В палату вбежали двое санитаров с носилками и уложили на них Оскана.

— Уже давно?.. Так вы знали, что это случится? — ошеломленно спросила Фиррина.

— Да, и он тоже знал, в глубине души. Нет, он не видел ничего точно, но знал, что погибнет, защищая тебя. Не только солдаты и воины могут быть храбрецами, Фиррина Крепкая Рука.

— Я знаю, старая карга! — огрызнулась королева. К ней вдруг вернулась та злость, что всегда охватывала ее в бою. — Может, я и молода, но я не дура. Нечего говорить со мной, как с ребенком. За эти несколько месяцев я часто видела смерть, может, даже больше, чем ты за всю свою долгую жизнь. И я до сих пор жива. И если мне суждено пережить эту войну, я еще буду ходить по этой земле, когда ты явишься в страну вечного лета и богиня будет иметь сомнительное удовольствие встретиться с тобой!

— Ну, это уж нашей матери решать, а не тебе! Не думай, будто тебе известна ее воля!

— Куда уж мне! Как мне тягаться со старухой, которая вечно вещает с таким видом, будто только что пошепталась с богиней? Тогда, может, позовешь ее и мы спросим сами? Ах да, я забыла, ты же у нее на побегушках. Ну так договорись, когда богиня сможет уделить мне минутку своего драгоценного времени!

— Прекрати богохульничать! — гневно прошипела Уинлокская Мамушка.

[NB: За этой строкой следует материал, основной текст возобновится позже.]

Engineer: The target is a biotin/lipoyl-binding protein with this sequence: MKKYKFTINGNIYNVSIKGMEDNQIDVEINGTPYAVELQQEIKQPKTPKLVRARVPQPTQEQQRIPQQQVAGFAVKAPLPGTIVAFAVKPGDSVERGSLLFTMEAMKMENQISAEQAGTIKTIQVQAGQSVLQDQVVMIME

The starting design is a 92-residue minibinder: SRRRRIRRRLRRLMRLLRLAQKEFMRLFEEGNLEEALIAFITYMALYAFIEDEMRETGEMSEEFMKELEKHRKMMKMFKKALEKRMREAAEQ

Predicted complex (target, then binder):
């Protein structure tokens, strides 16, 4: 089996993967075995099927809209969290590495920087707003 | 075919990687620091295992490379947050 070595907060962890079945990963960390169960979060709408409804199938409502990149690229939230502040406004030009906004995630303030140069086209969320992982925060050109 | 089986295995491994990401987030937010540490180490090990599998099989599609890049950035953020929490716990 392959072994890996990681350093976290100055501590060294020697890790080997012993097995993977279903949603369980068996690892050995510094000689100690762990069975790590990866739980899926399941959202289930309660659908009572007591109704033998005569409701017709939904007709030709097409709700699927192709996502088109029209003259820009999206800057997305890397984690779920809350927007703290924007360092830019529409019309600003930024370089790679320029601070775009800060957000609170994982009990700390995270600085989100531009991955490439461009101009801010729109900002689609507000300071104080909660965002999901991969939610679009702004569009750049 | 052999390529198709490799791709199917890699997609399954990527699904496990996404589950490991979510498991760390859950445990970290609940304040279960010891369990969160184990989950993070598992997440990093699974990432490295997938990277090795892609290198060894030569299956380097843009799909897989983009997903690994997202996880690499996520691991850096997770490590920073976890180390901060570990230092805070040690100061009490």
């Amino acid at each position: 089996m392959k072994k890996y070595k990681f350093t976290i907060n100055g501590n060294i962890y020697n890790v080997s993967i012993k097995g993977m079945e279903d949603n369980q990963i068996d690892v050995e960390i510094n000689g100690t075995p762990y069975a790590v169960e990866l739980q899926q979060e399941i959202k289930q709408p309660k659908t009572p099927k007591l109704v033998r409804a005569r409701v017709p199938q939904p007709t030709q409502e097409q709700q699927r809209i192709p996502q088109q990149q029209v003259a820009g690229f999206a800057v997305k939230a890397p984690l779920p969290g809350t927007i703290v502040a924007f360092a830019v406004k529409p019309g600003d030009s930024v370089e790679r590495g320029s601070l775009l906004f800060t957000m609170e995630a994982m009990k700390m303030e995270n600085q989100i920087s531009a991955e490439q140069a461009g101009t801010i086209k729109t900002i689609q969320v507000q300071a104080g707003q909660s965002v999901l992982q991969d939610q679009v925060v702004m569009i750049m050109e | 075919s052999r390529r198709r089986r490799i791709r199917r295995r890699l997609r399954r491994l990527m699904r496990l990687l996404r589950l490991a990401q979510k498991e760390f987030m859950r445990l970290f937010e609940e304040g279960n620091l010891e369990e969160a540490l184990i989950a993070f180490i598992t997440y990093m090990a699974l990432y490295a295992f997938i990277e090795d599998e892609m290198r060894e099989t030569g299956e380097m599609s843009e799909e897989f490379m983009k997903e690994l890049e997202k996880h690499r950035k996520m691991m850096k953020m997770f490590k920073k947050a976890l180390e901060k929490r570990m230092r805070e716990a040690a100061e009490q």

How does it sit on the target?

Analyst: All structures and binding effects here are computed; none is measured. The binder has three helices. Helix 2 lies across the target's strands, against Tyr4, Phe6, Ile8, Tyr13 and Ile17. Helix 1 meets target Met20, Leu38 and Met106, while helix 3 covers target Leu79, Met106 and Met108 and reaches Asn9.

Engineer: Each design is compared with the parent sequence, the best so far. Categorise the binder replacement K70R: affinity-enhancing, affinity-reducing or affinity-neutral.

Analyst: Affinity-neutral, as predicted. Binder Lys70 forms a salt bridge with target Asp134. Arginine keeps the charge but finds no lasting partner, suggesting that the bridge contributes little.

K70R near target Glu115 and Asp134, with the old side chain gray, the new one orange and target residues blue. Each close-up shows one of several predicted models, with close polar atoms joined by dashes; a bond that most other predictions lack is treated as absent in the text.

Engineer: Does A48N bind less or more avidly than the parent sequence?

— Да я и не думала оскорблять богиню. Все, что я наговорила, предназначено лишь для твоих ушей, ваша заносчивость. Ты ведь почему-то решила, что тебя одну из всех нас создала богиня… впрочем, нет. Это даже для такой зазнайки, как ты, было бы чересчур. Должно быть, ты просто решила, что из всех ее детей ты — самая главная.

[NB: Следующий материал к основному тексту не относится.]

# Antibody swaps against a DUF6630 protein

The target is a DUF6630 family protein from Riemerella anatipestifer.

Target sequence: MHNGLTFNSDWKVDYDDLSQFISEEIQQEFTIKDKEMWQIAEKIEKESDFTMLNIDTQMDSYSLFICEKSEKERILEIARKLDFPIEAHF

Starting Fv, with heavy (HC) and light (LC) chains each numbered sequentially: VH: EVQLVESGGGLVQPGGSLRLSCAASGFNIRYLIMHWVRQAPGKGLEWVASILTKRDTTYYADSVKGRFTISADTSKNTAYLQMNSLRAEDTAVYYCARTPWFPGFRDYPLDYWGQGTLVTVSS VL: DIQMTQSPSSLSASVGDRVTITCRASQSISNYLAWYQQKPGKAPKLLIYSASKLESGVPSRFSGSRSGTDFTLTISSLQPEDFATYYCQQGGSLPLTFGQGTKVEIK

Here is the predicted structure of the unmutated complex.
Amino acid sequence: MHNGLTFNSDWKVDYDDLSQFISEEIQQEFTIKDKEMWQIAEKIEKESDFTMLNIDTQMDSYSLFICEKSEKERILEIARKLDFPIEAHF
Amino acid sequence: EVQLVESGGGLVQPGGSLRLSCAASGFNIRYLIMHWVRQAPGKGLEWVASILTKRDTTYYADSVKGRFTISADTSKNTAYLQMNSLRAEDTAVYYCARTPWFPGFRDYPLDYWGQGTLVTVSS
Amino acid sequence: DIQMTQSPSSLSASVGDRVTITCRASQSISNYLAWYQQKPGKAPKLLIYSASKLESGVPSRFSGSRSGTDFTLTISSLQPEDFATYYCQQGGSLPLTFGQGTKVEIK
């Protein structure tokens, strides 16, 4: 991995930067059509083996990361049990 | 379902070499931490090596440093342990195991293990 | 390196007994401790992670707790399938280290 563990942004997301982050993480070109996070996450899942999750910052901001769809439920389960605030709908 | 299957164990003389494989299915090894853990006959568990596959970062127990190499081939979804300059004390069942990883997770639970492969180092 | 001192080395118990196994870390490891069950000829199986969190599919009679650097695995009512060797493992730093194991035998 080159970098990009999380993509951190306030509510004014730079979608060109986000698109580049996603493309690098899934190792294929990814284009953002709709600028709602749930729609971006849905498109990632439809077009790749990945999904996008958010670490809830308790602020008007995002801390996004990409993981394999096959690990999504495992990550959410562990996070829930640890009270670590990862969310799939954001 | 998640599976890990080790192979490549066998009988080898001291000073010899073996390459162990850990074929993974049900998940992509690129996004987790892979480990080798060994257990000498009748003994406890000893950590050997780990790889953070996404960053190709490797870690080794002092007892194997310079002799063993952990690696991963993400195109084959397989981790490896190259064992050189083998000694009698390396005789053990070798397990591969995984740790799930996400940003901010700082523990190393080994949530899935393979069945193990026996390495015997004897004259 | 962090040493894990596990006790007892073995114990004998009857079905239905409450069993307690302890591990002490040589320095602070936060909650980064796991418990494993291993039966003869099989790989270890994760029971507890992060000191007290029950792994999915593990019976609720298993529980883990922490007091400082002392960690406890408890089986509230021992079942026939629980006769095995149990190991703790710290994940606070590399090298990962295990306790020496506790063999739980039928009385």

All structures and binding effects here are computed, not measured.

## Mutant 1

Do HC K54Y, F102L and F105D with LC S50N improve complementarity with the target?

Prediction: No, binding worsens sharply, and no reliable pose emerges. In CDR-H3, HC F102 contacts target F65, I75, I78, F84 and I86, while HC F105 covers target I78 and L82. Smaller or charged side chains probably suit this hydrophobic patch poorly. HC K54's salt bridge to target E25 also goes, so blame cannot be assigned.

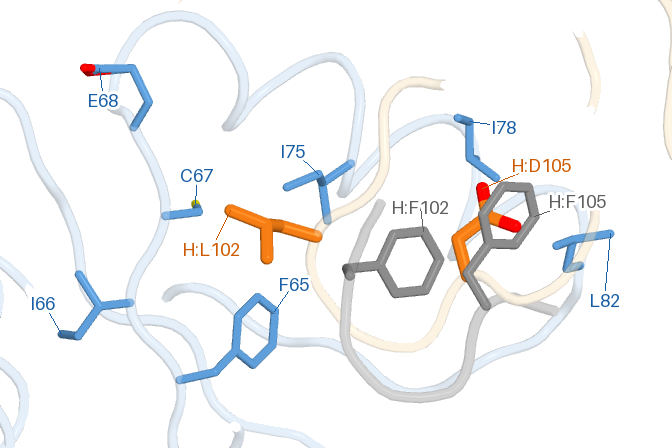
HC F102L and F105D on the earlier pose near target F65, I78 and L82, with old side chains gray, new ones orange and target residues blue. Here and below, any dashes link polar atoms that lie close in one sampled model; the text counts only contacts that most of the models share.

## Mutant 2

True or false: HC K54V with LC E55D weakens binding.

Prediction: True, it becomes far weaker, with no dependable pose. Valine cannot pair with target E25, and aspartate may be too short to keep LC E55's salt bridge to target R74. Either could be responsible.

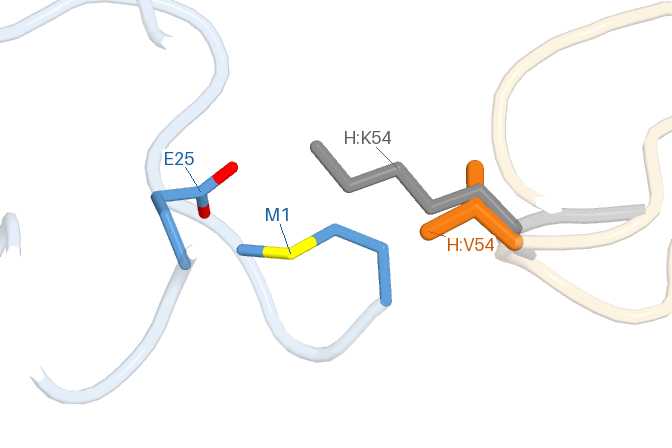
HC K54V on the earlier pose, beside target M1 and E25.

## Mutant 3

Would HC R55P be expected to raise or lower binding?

Минуту они молча сверлили друг дружку глазами, пока Тараман не решился прервать их противостояние, робко кашлянув.

— По-моему, сейчас не лучшее время для споров. Мальчик умирает.

И тут вдруг Мамушка закряхтела, застонала и… упала на колени перед Фирриной.

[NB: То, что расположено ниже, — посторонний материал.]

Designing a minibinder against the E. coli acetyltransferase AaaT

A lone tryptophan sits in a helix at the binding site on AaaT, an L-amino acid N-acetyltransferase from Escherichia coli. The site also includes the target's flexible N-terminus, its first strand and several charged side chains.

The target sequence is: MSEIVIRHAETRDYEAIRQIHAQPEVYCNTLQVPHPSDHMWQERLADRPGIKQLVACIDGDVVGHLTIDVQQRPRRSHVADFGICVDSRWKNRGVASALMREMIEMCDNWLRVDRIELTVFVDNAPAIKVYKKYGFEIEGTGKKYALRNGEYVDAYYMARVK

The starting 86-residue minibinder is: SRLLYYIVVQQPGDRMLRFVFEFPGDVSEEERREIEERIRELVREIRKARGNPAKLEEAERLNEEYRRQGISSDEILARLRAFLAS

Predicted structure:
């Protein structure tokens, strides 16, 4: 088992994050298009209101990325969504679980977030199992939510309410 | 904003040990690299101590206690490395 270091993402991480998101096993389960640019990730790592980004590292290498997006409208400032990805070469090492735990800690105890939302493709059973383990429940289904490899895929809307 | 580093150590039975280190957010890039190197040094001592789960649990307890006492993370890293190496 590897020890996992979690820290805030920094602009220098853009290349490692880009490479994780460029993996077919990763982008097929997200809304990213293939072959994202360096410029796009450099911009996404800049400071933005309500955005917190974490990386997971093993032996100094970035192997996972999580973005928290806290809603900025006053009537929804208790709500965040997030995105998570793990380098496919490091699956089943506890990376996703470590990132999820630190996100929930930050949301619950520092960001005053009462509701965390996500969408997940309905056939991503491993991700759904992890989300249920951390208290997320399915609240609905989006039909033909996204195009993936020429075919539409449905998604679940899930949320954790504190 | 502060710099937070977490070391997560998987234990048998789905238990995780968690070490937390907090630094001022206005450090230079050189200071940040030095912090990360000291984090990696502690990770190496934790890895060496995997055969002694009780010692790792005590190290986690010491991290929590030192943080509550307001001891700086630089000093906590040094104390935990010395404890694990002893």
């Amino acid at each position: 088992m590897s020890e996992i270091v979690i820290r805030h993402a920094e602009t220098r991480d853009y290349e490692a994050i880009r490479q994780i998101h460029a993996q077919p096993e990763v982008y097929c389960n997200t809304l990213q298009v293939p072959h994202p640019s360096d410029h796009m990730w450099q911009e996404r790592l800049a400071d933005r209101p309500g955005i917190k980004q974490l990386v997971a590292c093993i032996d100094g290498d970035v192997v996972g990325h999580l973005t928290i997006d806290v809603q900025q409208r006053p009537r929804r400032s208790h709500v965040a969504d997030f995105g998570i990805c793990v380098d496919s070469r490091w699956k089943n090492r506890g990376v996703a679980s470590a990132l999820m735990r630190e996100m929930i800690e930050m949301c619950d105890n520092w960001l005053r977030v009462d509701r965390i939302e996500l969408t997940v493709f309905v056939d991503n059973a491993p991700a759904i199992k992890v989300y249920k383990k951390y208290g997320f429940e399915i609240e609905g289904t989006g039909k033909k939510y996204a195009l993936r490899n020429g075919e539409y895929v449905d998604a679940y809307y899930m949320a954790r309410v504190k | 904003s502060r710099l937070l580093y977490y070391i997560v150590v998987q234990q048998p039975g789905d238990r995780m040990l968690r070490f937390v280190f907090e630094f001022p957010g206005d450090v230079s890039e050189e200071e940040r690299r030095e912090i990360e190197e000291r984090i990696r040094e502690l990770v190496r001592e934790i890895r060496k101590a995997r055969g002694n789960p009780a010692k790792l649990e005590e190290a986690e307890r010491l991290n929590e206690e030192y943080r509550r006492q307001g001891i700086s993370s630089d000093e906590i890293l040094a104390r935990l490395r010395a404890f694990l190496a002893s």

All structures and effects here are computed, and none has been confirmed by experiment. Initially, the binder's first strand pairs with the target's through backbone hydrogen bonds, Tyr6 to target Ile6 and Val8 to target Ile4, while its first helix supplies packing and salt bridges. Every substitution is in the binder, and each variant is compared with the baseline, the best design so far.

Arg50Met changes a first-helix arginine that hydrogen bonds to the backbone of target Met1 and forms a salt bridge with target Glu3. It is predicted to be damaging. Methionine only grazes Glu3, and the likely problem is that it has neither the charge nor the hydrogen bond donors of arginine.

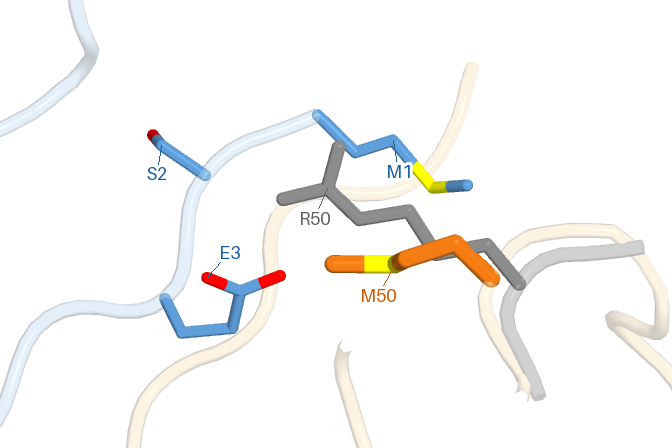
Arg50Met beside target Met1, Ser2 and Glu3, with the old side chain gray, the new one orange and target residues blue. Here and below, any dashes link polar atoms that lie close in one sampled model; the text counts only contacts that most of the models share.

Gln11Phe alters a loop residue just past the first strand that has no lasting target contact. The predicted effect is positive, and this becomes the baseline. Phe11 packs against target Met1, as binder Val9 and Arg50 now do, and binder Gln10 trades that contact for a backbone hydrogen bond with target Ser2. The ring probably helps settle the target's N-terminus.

— Да славится богиня и ее мудрый выбор! Нашей маленькой стране досталась поистине могущественная королева!

Двое санитаров подняли носилки и понесли к дверям, за которыми начиналась широкая лестница, ведущая в подвал. Остальные двинулись следом, помощницы Мамушки зажгли факелы.

В подвале их окутал запах сырой земли. Когда лестница осталась позади, санитары торопливо свернули к низкой двери, скрытой от глаз за колонной. За ней оказалась еще одна лестница, на этот раз узкая и крутая, ввинчивающаяся куда-то в кромешный мрак. Здесь еще сильнее пахло землей, ступени были скользкими, откуда-то капала вода, под низкими сводами эхом отдавалась монотонная капель. Идти по узким и неровным ступеням приходилось очень осторожно.

Спустившись, они очутились в природной пещере. Увязая в густой красной грязи, слабо поблескивающей в свете факелов, они прошли к дальней стене, туда, где стояло низкое ложе без матраса или одеял — простой каркас кровати, на который была натянута веревочная сетка. На нее и уложили тело Оскана Ведьмака.

Оскан висел над мокрой землей, и на его почерневшую кожу с потолка пещеры капала вода. Фиррина никогда не была в этой пещере, даже не подозревала о ее существовании, но была уверена, что запомнит это место на всю оставшуюся жизнь.

Мамушка подошла к мальчику и, пробормотав что-то себе под нос, заговорила громче:

— Помни, что было сказано тебе, Оскан, любимый сын матери-богини: смерть упадет с небес, а исцеление придет из земли. А теперь призови богиню, чтобы она излечила твое тело. — Повернувшись к остальным, ведьма сказала: — Теперь мы должны оставить его. И да свершится воля богини.

— И сколько он тут пролежит? — спросила Фиррина шепотом, чтобы голос не выдал ее волнения.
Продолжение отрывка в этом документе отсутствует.